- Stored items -
* * *

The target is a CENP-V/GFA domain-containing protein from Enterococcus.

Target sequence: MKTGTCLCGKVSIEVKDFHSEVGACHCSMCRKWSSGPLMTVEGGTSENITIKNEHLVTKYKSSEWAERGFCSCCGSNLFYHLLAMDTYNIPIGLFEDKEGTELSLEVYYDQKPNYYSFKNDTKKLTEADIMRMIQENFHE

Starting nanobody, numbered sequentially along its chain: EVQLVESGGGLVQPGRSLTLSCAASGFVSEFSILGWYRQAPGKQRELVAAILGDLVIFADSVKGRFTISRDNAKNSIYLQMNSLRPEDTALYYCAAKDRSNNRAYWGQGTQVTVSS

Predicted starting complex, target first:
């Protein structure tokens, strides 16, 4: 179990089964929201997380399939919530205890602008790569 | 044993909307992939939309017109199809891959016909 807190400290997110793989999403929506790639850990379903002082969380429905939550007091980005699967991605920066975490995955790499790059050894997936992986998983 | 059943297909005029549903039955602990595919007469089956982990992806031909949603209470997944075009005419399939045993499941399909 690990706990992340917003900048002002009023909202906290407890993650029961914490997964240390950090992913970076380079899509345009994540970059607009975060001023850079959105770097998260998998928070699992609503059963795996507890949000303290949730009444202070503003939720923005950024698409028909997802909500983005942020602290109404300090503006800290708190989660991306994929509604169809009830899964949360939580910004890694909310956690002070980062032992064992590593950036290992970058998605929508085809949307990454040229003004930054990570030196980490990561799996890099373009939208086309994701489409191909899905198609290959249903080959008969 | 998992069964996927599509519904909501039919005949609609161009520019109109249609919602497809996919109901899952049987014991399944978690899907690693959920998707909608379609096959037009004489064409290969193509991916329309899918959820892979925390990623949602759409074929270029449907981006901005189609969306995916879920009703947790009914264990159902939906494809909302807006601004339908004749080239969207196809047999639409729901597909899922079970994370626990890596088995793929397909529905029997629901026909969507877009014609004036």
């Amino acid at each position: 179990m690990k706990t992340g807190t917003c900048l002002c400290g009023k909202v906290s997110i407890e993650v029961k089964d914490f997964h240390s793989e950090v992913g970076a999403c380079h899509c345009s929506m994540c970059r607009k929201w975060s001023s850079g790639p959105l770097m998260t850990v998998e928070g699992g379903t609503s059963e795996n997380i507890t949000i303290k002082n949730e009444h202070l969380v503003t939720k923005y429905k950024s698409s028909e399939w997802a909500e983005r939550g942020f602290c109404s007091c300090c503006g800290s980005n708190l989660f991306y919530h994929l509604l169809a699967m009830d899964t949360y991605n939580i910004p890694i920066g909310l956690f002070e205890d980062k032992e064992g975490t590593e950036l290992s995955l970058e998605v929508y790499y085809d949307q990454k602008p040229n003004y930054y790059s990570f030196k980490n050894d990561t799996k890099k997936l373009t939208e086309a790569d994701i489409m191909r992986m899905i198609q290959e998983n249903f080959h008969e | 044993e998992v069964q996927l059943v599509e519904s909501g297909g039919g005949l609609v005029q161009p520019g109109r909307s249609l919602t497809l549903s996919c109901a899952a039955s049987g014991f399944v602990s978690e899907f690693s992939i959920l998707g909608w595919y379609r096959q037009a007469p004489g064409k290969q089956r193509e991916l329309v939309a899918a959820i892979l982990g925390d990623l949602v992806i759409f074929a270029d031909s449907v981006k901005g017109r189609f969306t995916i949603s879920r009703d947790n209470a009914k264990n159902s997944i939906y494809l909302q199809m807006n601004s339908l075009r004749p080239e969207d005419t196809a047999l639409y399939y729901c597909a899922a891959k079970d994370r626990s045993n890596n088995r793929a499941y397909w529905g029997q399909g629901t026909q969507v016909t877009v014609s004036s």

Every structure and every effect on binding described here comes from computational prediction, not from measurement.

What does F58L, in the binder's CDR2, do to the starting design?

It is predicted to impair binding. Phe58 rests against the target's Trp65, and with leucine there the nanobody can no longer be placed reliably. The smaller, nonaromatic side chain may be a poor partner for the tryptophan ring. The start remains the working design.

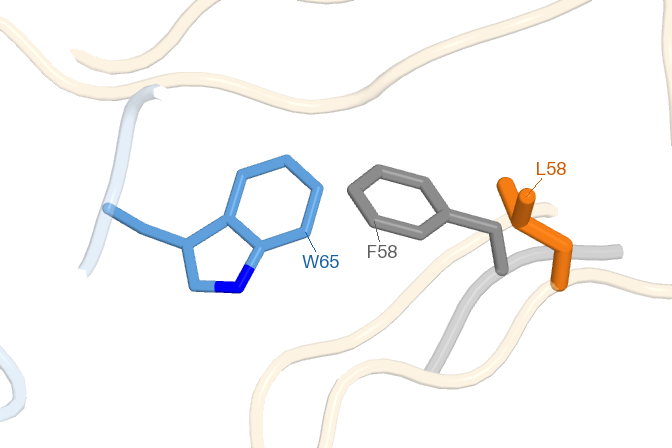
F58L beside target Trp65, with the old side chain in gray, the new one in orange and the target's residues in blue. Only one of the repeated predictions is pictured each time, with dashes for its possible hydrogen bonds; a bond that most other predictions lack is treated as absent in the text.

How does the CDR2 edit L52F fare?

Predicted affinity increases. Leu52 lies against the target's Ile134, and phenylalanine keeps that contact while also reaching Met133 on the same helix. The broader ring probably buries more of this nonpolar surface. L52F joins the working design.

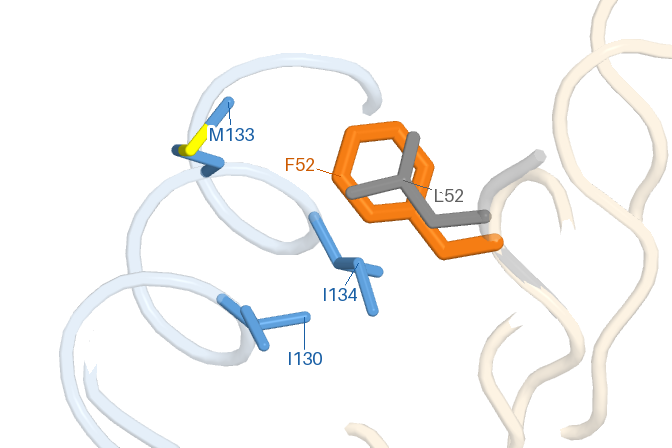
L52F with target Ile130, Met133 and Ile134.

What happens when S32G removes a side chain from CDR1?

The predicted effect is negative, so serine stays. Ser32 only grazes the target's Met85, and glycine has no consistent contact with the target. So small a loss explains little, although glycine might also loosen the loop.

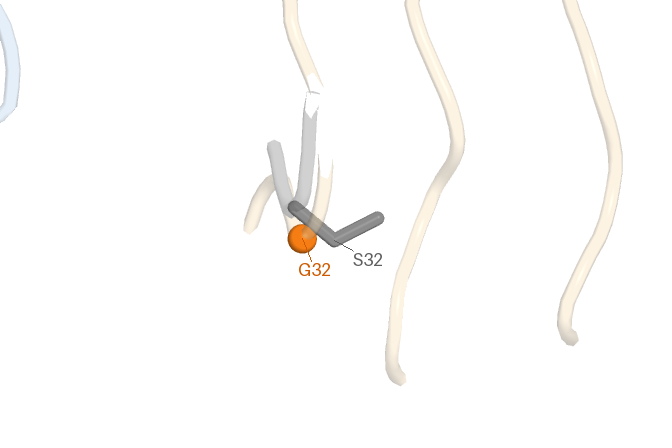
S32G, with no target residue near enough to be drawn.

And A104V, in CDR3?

* * *

- REQUIRED ACTION -
Go through the records above and write out every line exactly, passing over the pictures.

- EXERCISE RESULT -
The target is a CENP-V/GFA domain-containing protein from Enterococcus.

Target sequence: MKTGTCLCGKVSIEVKDFHSEVGACHCSMCRKWSSGPLMTVEGGTSENITIKNEHLVTKYKSSEWAERGFCSCCGSNLFYHLLAMDTYNIPIGLFEDKEGTELSLEVYYDQKPNYYSFKNDTKKLTEADIMRMIQENFHE

Starting nanobody, numbered sequentially along its chain: EVQLVESGGGLVQPGRSLTLSCAASGFVSEFSILGWYRQAPGKQRELVAAILGDLVIFADSVKGRFTISRDNAKNSIYLQMNSLRPEDTALYYCAAKDRSNNRAYWGQGTQVTVSS

Predicted starting complex, target first:
């Protein structure tokens, strides 16, 4: 179990089964929201997380399939919530205890602008790569 | 044993909307992939939309017109199809891959016909 807190400290997110793989999403929506790639850990379903002082969380429905939550007091980005699967991605920066975490995955790499790059050894997936992986998983 | 059943297909005029549903039955602990595919007469089956982990992806031909949603209470997944075009005419399939045993499941399909 690990706990992340917003900048002002009023909202906290407890993650029961914490997964240390950090992913970076380079899509345009994540970059607009975060001023850079959105770097998260998998928070699992609503059963795996507890949000303290949730009444202070503003939720923005950024698409028909997802909500983005942020602290109404300090503006800290708190989660991306994929509604169809009830899964949360939580910004890694909310956690002070980062032992064992590593950036290992970058998605929508085809949307990454040229003004930054990570030196980490990561799996890099373009939208086309994701489409191909899905198609290959249903080959008969 | 998992069964996927599509519904909501039919005949609609161009520019109109249609919602497809996919109901899952049987014991399944978690899907690693959920998707909608379609096959037009004489064409290969193509991916329309899918959820892979925390990623949602759409074929270029449907981006901005189609969306995916879920009703947790009914264990159902939906494809909302807006601004339908004749080239969207196809047999639409729901597909899922079970994370626990890596088995793929397909529905029997629901026909969507877009014609004036």
């Amino acid at each position: 179990m690990k706990t992340g807190t917003c900048l002002c400290g009023k909202v906290s997110i407890e993650v029961k089964d914490f997964h240390s793989e950090v992913g970076a999403c380079h899509c345009s929506m994540c970059r607009k929201w975060s001023s850079g790639p959105l770097m998260t850990v998998e928070g699992g379903t609503s059963e795996n997380i507890t949000i303290k002082n949730e009444h202070l969380v503003t939720k923005y429905k950024s698409s028909e399939w997802a909500e983005r939550g942020f602290c109404s007091c300090c503006g800290s980005n708190l989660f991306y919530h994929l509604l169809a699967m009830d899964t949360y991605n939580i910004p890694i920066g909310l956690f002070e205890d980062k032992e064992g975490t590593e950036l290992s995955l970058e998605v929508y790499y085809d949307q990454k602008p040229n003004y930054y790059s990570f030196k980490n050894d990561t799996k890099k997936l373009t939208e086309a790569d994701i489409m191909r992986m899905i198609q290959e998983n249903f080959h008969e | 044993e998992v069964q996927l059943v599509e519904s909501g297909g039919g005949l609609v005029q161009p520019g109109r909307s249609l919602t497809l549903s996919c109901a899952a039955s049987g014991f399944v602990s978690e899907f690693s992939i959920l998707g909608w595919y379609r096959q037009a007469p004489g064409k290969q089956r193509e991916l329309v939309a899918a959820i892979l982990g925390d990623l949602v992806i759409f074929a270029d031909s449907v981006k901005g017109r189609f969306t995916i949603s879920r009703d947790n209470a009914k264990n159902s997944i939906y494809l909302q199809m807006n601004s339908l075009r004749p080239e969207d005419t196809a047999l639409y399939y729901c597909a899922a891959k079970d994370r626990s045993n890596n088995r793929a499941y397909w529905g029997q399909g629901t026909q969507v016909t877009v014609s004036s």

Every structure and every effect on binding described here comes from computational prediction, not from measurement.

What does F58L, in the binder's CDR2, do to the starting design?

It is predicted to impair binding. Phe58 rests against the target's Trp65, and with leucine there the nanobody can no longer be placed reliably. The smaller, nonaromatic side chain may be a poor partner for the tryptophan ring. The start remains the working design.

F58L beside target Trp65, with the old side chain in gray, the new one in orange and the target's residues in blue. Only one of the repeated predictions is pictured each time, with dashes for its possible hydrogen bonds; a bond that most other predictions lack is treated as absent in the text.

How does the CDR2 edit L52F fare?

Predicted affinity increases. Leu52 lies against the target's Ile134, and phenylalanine keeps that contact while also reaching Met133 on the same helix. The broader ring probably buries more of this nonpolar surface. L52F joins the working design.

L52F with target Ile130, Met133 and Ile134.

What happens when S32G removes a side chain from CDR1?

The predicted effect is negative, so serine stays. Ser32 only grazes the target's Met85, and glycine has no consistent contact with the target. So small a loss explains little, although glycine might also loosen the loop.

S32G, with no target residue near enough to be drawn.

And A104V, in CDR3?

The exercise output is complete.